Sure, she loved her boyfriend. He was great. And yet, sometimes, she found herself wishing for something new, something exciting and maybe just a little uncomfortable.

It was difficult to decide what to do. She could stay with her boyfriend, despite the threadbare spaces and the discolored patches they put over the problem areas, but always, she felt the pull to go find someone else. Maybe, when things finally got comfortable with the new person, it would be different. Better.

She held up the jeans and looking at them one more time, eyeing them up with that same intensely, critical eye she had turned on herself when she had bought them.

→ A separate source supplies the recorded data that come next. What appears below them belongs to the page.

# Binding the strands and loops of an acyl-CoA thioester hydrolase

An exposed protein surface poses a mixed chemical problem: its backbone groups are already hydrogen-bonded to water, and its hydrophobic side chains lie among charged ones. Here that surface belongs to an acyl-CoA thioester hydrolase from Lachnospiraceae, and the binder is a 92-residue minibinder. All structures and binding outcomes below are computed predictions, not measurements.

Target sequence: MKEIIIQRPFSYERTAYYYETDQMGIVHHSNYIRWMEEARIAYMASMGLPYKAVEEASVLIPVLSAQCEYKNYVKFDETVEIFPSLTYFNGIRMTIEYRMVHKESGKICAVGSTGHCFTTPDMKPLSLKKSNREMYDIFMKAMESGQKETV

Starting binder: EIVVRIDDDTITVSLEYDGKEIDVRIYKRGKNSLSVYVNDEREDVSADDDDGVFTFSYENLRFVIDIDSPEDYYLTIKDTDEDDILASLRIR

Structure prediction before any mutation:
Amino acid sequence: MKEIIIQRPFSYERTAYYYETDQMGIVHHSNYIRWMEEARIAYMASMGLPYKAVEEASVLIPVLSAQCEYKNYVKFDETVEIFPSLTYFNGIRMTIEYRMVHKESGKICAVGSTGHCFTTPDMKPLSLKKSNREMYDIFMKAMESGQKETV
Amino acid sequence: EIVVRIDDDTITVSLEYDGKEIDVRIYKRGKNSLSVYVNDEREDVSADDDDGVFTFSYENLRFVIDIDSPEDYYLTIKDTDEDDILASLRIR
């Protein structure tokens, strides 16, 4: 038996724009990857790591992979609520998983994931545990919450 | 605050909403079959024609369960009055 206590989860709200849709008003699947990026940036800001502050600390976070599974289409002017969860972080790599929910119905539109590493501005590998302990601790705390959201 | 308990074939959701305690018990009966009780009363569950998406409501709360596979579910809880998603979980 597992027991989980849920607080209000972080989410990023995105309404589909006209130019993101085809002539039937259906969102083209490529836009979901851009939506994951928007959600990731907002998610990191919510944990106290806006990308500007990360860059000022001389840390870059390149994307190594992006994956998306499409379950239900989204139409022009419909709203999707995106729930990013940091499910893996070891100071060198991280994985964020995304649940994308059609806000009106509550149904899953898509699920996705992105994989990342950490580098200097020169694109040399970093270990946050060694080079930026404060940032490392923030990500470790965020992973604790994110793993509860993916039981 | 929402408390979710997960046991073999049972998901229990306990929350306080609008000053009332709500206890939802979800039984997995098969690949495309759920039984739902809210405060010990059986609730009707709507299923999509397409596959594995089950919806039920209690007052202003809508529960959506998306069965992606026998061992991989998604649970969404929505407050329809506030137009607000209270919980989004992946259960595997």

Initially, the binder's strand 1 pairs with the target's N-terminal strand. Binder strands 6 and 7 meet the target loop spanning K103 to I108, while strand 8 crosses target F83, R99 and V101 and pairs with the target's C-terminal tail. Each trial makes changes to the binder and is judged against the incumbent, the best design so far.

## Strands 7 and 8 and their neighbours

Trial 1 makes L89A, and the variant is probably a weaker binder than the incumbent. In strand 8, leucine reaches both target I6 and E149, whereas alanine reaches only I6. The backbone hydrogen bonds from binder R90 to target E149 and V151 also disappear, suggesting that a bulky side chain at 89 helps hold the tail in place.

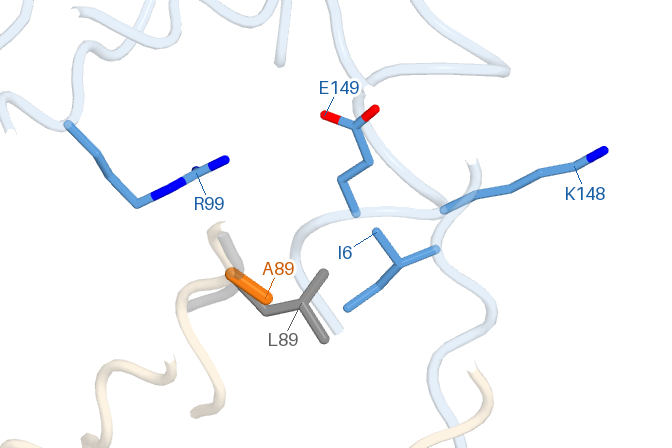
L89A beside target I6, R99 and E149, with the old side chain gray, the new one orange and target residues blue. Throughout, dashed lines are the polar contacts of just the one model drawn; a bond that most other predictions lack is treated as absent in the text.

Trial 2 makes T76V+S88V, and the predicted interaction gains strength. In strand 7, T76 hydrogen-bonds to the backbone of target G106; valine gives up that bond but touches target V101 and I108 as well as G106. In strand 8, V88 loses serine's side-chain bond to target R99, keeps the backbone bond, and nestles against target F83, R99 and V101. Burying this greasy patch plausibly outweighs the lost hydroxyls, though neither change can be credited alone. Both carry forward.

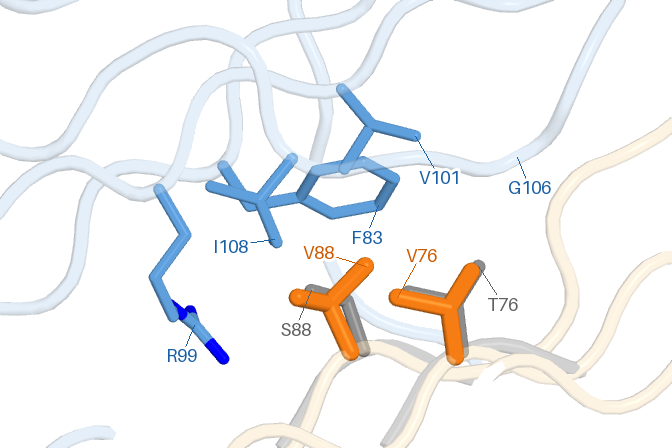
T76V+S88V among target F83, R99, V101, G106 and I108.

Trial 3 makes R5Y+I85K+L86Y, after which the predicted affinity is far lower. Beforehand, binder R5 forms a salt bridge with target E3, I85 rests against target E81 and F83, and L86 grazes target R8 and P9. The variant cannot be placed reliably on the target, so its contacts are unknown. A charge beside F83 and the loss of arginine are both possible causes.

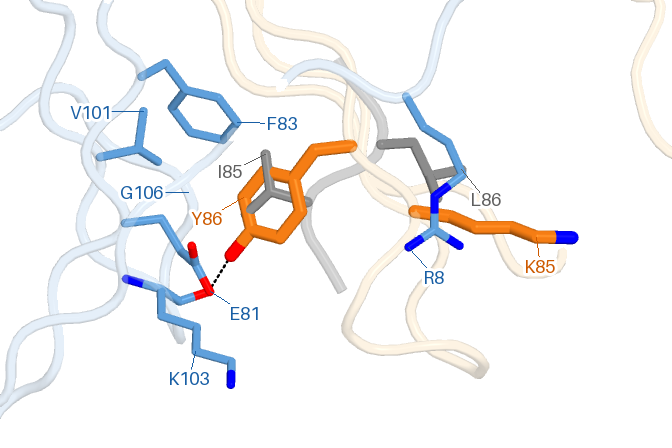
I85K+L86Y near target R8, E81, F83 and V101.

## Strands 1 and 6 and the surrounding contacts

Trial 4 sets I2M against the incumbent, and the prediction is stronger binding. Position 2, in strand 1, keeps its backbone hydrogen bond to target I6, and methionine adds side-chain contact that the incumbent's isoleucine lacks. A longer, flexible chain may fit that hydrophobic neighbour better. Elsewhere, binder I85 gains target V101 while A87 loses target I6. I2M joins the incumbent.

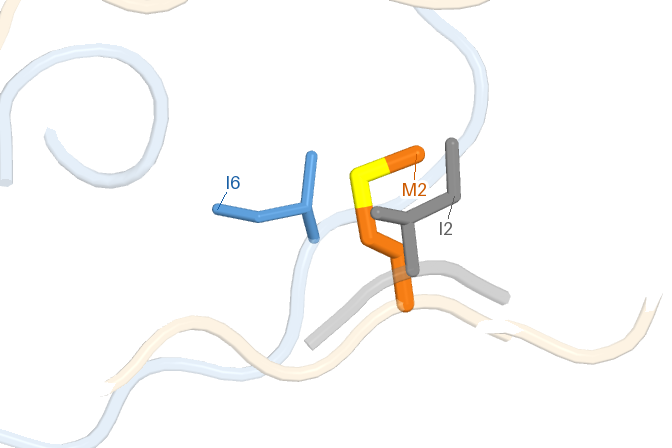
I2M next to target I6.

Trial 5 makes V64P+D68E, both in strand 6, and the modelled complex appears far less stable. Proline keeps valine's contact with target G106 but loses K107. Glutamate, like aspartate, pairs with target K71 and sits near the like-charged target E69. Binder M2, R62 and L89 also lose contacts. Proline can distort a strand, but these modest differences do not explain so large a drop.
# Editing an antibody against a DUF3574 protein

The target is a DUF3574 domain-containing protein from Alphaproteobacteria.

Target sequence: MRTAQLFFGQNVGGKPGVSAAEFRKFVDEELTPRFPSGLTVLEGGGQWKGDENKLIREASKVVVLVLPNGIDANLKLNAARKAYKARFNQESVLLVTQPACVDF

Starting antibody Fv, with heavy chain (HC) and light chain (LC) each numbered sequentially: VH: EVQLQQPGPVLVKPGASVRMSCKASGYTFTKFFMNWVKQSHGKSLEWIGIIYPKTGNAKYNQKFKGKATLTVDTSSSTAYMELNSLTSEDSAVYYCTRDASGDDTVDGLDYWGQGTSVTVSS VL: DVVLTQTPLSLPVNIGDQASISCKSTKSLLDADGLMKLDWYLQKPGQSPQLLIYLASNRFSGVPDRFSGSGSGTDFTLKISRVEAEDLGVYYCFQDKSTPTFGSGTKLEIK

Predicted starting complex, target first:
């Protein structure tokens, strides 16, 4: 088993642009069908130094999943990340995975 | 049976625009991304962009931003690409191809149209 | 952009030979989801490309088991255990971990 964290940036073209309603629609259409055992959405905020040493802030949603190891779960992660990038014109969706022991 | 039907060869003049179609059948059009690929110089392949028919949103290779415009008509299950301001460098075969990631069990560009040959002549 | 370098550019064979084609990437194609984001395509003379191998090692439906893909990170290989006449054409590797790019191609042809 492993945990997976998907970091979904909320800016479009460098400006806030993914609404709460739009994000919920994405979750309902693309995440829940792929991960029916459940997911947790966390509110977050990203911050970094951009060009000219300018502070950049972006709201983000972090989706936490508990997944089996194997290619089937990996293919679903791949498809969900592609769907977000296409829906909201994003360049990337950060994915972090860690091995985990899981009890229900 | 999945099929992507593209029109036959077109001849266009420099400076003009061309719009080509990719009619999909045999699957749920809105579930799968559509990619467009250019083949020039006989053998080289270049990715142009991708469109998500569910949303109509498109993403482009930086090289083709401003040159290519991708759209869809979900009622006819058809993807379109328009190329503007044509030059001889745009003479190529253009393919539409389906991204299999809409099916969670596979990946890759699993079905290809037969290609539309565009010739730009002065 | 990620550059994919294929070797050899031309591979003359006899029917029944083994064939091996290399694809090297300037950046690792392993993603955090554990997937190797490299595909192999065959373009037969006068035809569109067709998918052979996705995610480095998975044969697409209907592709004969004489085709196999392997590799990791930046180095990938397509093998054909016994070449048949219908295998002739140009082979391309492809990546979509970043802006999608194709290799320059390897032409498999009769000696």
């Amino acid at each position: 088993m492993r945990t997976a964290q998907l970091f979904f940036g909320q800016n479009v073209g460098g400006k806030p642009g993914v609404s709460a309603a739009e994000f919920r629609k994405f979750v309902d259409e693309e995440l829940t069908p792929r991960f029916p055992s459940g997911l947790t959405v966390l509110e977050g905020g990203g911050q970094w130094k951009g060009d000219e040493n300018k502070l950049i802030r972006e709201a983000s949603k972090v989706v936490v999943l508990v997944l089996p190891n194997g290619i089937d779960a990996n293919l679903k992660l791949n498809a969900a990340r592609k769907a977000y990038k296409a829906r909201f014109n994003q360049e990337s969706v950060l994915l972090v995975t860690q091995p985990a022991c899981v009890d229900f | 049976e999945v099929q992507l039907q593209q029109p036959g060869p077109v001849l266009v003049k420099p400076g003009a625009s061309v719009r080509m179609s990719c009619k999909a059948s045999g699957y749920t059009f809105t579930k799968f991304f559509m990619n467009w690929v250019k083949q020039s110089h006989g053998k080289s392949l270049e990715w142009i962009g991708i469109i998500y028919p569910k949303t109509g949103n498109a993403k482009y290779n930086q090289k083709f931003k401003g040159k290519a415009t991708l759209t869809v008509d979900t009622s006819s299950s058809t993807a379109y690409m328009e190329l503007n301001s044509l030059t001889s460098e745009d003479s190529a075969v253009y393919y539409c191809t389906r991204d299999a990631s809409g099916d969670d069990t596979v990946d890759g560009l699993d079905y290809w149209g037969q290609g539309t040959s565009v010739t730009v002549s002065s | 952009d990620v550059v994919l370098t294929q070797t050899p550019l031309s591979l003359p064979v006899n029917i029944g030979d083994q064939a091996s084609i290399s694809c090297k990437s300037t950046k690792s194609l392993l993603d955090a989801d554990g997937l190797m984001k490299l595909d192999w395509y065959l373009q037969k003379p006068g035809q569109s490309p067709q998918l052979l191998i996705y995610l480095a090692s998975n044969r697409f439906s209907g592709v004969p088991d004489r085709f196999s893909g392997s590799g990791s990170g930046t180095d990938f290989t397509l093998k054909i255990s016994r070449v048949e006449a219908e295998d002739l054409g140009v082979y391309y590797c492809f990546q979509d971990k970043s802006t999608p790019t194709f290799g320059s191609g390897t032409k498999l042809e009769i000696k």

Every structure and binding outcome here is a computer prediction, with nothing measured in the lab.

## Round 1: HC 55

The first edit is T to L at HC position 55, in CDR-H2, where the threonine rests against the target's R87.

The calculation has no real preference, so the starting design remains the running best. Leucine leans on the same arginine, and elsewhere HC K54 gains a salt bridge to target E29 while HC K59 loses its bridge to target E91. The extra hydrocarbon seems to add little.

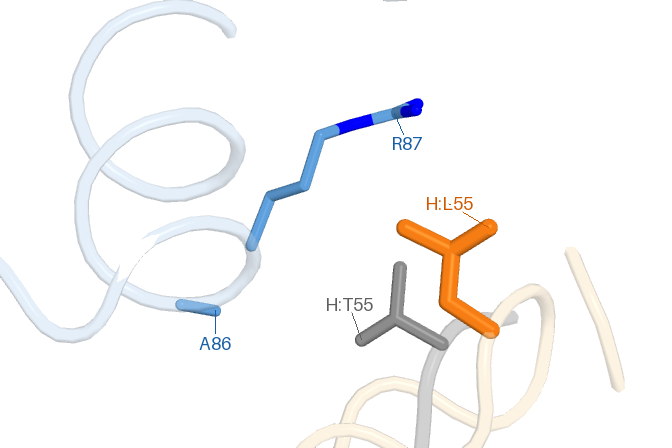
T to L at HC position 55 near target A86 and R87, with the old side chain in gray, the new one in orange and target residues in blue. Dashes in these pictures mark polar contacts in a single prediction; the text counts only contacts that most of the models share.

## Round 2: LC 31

Well, there was no point in holding on to them. She draped them on top of the other clothes she was getting rid of, sweaters that had shrunk in the dryer, the print that she thought might be fun but just ended up looking weird, the dress that wasn’t quite long enough. Then, she hoisted the box up and marched it resolutely down the stairs and placed it by the door.

Her boyfriend was sitting on the couch, watching television and he looked over at her and then the box. “I can’t believe you’re getting rid of those jeans. I thought you loved them.”